There were as yet no matches with which to make a fire. Flint and tinder box were used instead and live coals were kept as a basis for the next day's fire. Wood was the chief fuel and candles were used for light.

Bananas and oranges were rarely seen in the Northern Neck then, for sailboats were too slow to bring these fruits any distance in good condition. Communication was slow. By 1790 there were fifteen post-offices in Virginia. The postal service was crude. Mails were carried by post-riders and stages.

People of the Northern Neck lived comfortably but the great prosperity was gone, and although eventually it was recovered in part, the pattern of living was never on such a grand scale again as it was before the Revolution. The large estates were broken up by division or sale. New families took the places of the old. Many of the old names passed into oblivion. The old order of social aristocracy declined, but the people still clung to their old customs, traditions and family life.

MANTUA

"Chicacony" was selected as a townsite by the Burgesses some time after John Mottrom and his friends had settled there. Mottrom had built a wharf and a warehouse at Coan and he had plans for a "Brew-House." If he had lived, the town might have matured. But Colonel Mottrom died and the plans for a town seem to have been abandoned. Plantation life did not encourage the growth of towns.

The Coan Hall property passed on to the descendants of John Mottrom. Coan Hall and the other early homes in the vicinity either burned or fell into ruins.
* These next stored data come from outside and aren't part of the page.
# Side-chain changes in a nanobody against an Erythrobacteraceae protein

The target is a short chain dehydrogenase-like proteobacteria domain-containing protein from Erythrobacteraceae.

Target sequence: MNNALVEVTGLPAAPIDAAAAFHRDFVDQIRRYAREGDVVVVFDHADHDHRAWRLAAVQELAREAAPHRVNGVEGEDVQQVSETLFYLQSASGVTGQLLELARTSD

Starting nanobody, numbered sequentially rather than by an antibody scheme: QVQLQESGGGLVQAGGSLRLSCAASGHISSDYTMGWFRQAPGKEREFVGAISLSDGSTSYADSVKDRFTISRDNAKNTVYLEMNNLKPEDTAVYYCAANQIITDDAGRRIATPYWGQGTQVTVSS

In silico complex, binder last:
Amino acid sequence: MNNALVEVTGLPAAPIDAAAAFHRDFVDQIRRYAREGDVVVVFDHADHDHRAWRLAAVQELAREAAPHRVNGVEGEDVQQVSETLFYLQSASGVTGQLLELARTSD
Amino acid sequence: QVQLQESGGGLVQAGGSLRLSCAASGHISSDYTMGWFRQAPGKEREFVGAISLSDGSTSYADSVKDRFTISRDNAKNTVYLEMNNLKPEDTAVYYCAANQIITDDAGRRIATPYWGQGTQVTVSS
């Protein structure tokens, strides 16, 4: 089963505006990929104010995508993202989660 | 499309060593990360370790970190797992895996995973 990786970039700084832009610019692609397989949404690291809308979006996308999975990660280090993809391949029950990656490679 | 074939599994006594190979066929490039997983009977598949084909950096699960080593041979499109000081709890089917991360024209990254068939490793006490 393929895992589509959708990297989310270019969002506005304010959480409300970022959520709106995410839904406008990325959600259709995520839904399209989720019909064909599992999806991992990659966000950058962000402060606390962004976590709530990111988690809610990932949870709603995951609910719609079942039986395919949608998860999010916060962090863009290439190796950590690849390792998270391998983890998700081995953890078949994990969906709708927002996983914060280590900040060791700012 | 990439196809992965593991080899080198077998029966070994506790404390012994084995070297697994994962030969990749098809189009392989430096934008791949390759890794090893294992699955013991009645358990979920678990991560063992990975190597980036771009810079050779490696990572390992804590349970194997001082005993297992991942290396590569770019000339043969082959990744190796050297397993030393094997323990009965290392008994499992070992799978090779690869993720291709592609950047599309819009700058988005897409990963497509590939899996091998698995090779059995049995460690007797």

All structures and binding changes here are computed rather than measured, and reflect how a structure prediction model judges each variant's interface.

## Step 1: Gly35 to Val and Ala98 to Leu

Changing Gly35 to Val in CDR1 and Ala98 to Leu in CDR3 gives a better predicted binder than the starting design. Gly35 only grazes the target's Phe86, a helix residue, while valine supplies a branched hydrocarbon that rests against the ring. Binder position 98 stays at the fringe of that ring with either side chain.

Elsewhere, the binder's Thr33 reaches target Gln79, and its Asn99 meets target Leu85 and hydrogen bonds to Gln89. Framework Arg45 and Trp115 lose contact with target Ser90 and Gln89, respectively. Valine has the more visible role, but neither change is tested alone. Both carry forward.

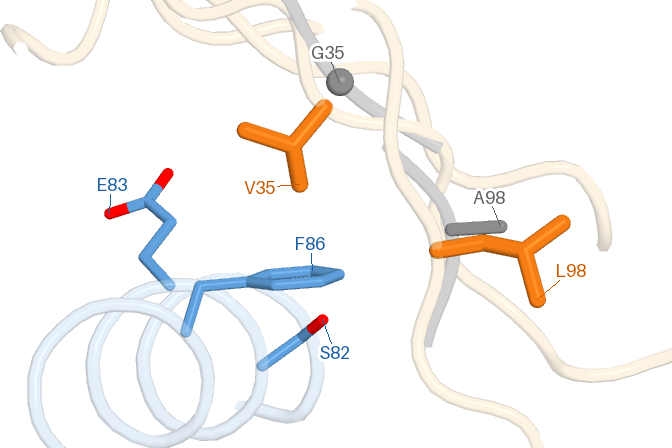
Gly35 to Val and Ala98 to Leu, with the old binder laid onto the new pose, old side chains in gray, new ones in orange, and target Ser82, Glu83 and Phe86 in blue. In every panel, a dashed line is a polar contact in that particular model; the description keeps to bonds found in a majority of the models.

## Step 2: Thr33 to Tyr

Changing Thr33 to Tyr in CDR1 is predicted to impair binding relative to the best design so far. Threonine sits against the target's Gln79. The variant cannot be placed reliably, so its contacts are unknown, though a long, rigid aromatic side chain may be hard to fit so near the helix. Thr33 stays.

Toward the close of the eighteenth century, when the Coan Hall property went out of the Mottrom family, there appears to have been few traces left of the once thriving settlement at Coan.

James Smith, a wealthy Baltimore merchant and shipowner, purchased a portion of the Coan Hall estate from a Mottrom heir and erected a brick mansion on a slope there, about 1785. He called his new home Mantua.

Mantua was built along the traditional lines of a Virginia house—a central hall, two rooms on each side and large end chimneys. From the outside it appeared to have three stories but there were really six floor levels. Later, identical wings were added on each side by Smith's sons. Still later, Smith's grandson added an imposing front portico. Before this addition coaches were driven, tradition says, right up to the front steps and ladies could step from coach to marble steps without soiling their dainty slippers. The conveyance could then continue around to the stables on the west side, or follow the driveway on to Coan Stage Road, which ran back of the plantation.

The marble steps, marble window-sills and paneled inside blinds were handsome details of Mantua which may have been the outcome of Smith's residence in Baltimore. Originally he was a native of County Derry, Ireland.